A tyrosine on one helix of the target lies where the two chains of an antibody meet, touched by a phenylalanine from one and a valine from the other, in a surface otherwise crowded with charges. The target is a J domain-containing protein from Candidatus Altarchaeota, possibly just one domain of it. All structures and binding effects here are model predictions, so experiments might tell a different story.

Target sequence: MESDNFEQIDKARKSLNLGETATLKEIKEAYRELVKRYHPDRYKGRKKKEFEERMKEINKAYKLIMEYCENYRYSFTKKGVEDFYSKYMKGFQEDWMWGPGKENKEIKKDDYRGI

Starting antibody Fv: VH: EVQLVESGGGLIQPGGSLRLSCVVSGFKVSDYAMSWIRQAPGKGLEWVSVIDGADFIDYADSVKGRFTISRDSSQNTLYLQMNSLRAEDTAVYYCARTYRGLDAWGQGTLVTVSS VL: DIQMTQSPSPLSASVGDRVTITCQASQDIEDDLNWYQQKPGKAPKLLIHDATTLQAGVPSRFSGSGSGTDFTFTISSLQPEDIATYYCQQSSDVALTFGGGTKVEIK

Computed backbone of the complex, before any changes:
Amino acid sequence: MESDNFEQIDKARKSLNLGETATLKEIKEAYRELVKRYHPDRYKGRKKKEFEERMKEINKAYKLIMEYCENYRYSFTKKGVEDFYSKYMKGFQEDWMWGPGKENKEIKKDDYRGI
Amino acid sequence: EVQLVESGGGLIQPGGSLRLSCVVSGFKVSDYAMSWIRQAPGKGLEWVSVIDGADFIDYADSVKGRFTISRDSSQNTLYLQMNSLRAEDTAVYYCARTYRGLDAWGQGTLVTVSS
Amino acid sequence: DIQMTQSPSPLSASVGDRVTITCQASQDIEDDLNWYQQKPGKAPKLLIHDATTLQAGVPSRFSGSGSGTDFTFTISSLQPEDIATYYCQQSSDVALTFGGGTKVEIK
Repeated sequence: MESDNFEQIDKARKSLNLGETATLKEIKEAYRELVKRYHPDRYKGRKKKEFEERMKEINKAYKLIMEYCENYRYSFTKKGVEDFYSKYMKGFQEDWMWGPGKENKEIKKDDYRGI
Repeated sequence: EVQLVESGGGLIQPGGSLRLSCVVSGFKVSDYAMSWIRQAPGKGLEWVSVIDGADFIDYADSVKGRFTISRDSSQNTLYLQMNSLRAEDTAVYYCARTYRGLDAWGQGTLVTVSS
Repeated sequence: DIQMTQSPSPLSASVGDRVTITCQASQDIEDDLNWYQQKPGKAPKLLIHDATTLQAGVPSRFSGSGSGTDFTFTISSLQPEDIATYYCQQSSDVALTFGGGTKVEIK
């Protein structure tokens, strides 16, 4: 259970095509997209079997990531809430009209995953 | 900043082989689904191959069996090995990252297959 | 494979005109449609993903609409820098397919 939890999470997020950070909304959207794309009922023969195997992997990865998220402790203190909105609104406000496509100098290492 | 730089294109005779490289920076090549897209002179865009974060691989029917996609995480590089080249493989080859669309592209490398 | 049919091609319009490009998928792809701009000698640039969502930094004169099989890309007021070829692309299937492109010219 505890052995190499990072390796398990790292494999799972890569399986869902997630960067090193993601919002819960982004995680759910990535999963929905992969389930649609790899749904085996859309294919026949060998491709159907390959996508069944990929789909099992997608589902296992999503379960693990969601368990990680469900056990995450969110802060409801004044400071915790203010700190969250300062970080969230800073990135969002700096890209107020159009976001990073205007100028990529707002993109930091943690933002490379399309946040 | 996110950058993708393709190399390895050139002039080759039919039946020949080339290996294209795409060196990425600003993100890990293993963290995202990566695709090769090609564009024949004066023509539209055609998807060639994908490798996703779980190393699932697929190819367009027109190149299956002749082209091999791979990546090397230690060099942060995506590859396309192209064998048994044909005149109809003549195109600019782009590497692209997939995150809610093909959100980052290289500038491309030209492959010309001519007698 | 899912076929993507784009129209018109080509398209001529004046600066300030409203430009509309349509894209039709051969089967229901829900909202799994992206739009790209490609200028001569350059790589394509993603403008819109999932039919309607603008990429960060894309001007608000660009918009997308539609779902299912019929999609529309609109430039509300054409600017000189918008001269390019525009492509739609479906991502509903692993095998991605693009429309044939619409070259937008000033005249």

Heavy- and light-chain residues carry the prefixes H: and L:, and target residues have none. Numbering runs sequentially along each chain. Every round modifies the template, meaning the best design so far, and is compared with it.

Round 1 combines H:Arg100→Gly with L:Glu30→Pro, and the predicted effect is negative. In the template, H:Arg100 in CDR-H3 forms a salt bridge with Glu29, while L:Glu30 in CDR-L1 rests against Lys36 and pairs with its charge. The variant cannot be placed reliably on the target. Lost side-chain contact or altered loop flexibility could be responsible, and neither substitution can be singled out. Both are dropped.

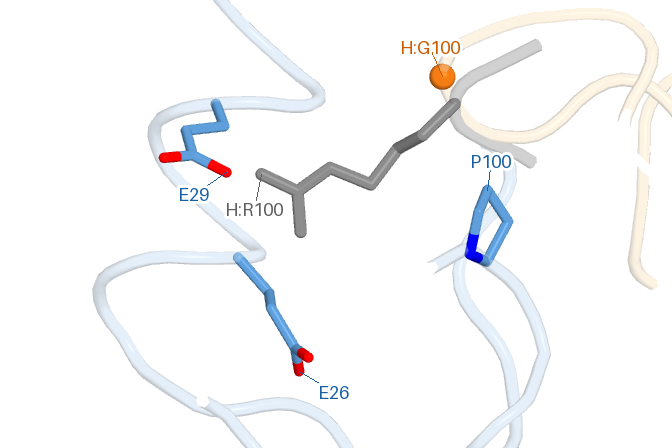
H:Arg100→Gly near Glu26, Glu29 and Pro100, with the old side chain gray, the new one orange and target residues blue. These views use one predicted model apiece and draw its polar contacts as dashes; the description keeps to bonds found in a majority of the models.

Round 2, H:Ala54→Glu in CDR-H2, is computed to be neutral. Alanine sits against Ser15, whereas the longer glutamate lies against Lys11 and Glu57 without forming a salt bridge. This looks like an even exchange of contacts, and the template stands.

What you are asked to do:
What is needed here is each line above set down word for word, minus the images.

Result of this exercise:
A tyrosine on one helix of the target lies where the two chains of an antibody meet, touched by a phenylalanine from one and a valine from the other, in a surface otherwise crowded with charges. The target is a J domain-containing protein from Candidatus Altarchaeota, possibly just one domain of it. All structures and binding effects here are model predictions, so experiments might tell a different story.

Target sequence: MESDNFEQIDKARKSLNLGETATLKEIKEAYRELVKRYHPDRYKGRKKKEFEERMKEINKAYKLIMEYCENYRYSFTKKGVEDFYSKYMKGFQEDWMWGPGKENKEIKKDDYRGI

Starting antibody Fv: VH: EVQLVESGGGLIQPGGSLRLSCVVSGFKVSDYAMSWIRQAPGKGLEWVSVIDGADFIDYADSVKGRFTISRDSSQNTLYLQMNSLRAEDTAVYYCARTYRGLDAWGQGTLVTVSS VL: DIQMTQSPSPLSASVGDRVTITCQASQDIEDDLNWYQQKPGKAPKLLIHDATTLQAGVPSRFSGSGSGTDFTFTISSLQPEDIATYYCQQSSDVALTFGGGTKVEIK

Computed backbone of the complex, before any changes:
Amino acid sequence: MESDNFEQIDKARKSLNLGETATLKEIKEAYRELVKRYHPDRYKGRKKKEFEERMKEINKAYKLIMEYCENYRYSFTKKGVEDFYSKYMKGFQEDWMWGPGKENKEIKKDDYRGI
Amino acid sequence: EVQLVESGGGLIQPGGSLRLSCVVSGFKVSDYAMSWIRQAPGKGLEWVSVIDGADFIDYADSVKGRFTISRDSSQNTLYLQMNSLRAEDTAVYYCARTYRGLDAWGQGTLVTVSS
Amino acid sequence: DIQMTQSPSPLSASVGDRVTITCQASQDIEDDLNWYQQKPGKAPKLLIHDATTLQAGVPSRFSGSGSGTDFTFTISSLQPEDIATYYCQQSSDVALTFGGGTKVEIK
Repeated sequence: MESDNFEQIDKARKSLNLGETATLKEIKEAYRELVKRYHPDRYKGRKKKEFEERMKEINKAYKLIMEYCENYRYSFTKKGVEDFYSKYMKGFQEDWMWGPGKENKEIKKDDYRGI
Repeated sequence: EVQLVESGGGLIQPGGSLRLSCVVSGFKVSDYAMSWIRQAPGKGLEWVSVIDGADFIDYADSVKGRFTISRDSSQNTLYLQMNSLRAEDTAVYYCARTYRGLDAWGQGTLVTVSS
Repeated sequence: DIQMTQSPSPLSASVGDRVTITCQASQDIEDDLNWYQQKPGKAPKLLIHDATTLQAGVPSRFSGSGSGTDFTFTISSLQPEDIATYYCQQSSDVALTFGGGTKVEIK
């Protein structure tokens, strides 16, 4: 259970095509997209079997990531809430009209995953 | 900043082989689904191959069996090995990252297959 | 494979005109449609993903609409820098397919 939890999470997020950070909304959207794309009922023969195997992997990865998220402790203190909105609104406000496509100098290492 | 730089294109005779490289920076090549897209002179865009974060691989029917996609995480590089080249493989080859669309592209490398 | 049919091609319009490009998928792809701009000698640039969502930094004169099989890309007021070829692309299937492109010219 505890052995190499990072390796398990790292494999799972890569399986869902997630960067090193993601919002819960982004995680759910990535999963929905992969389930649609790899749904085996859309294919026949060998491709159907390959996508069944990929789909099992997608589902296992999503379960693990969601368990990680469900056990995450969110802060409801004044400071915790203010700190969250300062970080969230800073990135969002700096890209107020159009976001990073205007100028990529707002993109930091943690933002490379399309946040 | 996110950058993708393709190399390895050139002039080759039919039946020949080339290996294209795409060196990425600003993100890990293993963290995202990566695709090769090609564009024949004066023509539209055609998807060639994908490798996703779980190393699932697929190819367009027109190149299956002749082209091999791979990546090397230690060099942060995506590859396309192209064998048994044909005149109809003549195109600019782009590497692209997939995150809610093909959100980052290289500038491309030209492959010309001519007698 | 899912076929993507784009129209018109080509398209001529004046600066300030409203430009509309349509894209039709051969089967229901829900909202799994992206739009790209490609200028001569350059790589394509993603403008819109999932039919309607603008990429960060894309001007608000660009918009997308539609779902299912019929999609529309609109430039509300054409600017000189918008001269390019525009492509739609479906991502509903692993095998991605693009429309044939619409070259937008000033005249």

Heavy- and light-chain residues carry the prefixes H: and L:, and target residues have none. Numbering runs sequentially along each chain. Every round modifies the template, meaning the best design so far, and is compared with it.

Round 1 combines H:Arg100→Gly with L:Glu30→Pro, and the predicted effect is negative. In the template, H:Arg100 in CDR-H3 forms a salt bridge with Glu29, while L:Glu30 in CDR-L1 rests against Lys36 and pairs with its charge. The variant cannot be placed reliably on the target. Lost side-chain contact or altered loop flexibility could be responsible, and neither substitution can be singled out. Both are dropped.

H:Arg100→Gly near Glu26, Glu29 and Pro100, with the old side chain gray, the new one orange and target residues blue. These views use one predicted model apiece and draw its polar contacts as dashes; the description keeps to bonds found in a majority of the models.

Round 2, H:Ala54→Glu in CDR-H2, is computed to be neutral. Alanine sits against Ser15, whereas the longer glutamate lies against Lys11 and Glu57 without forming a salt bridge. This looks like an even exchange of contacts, and the template stands.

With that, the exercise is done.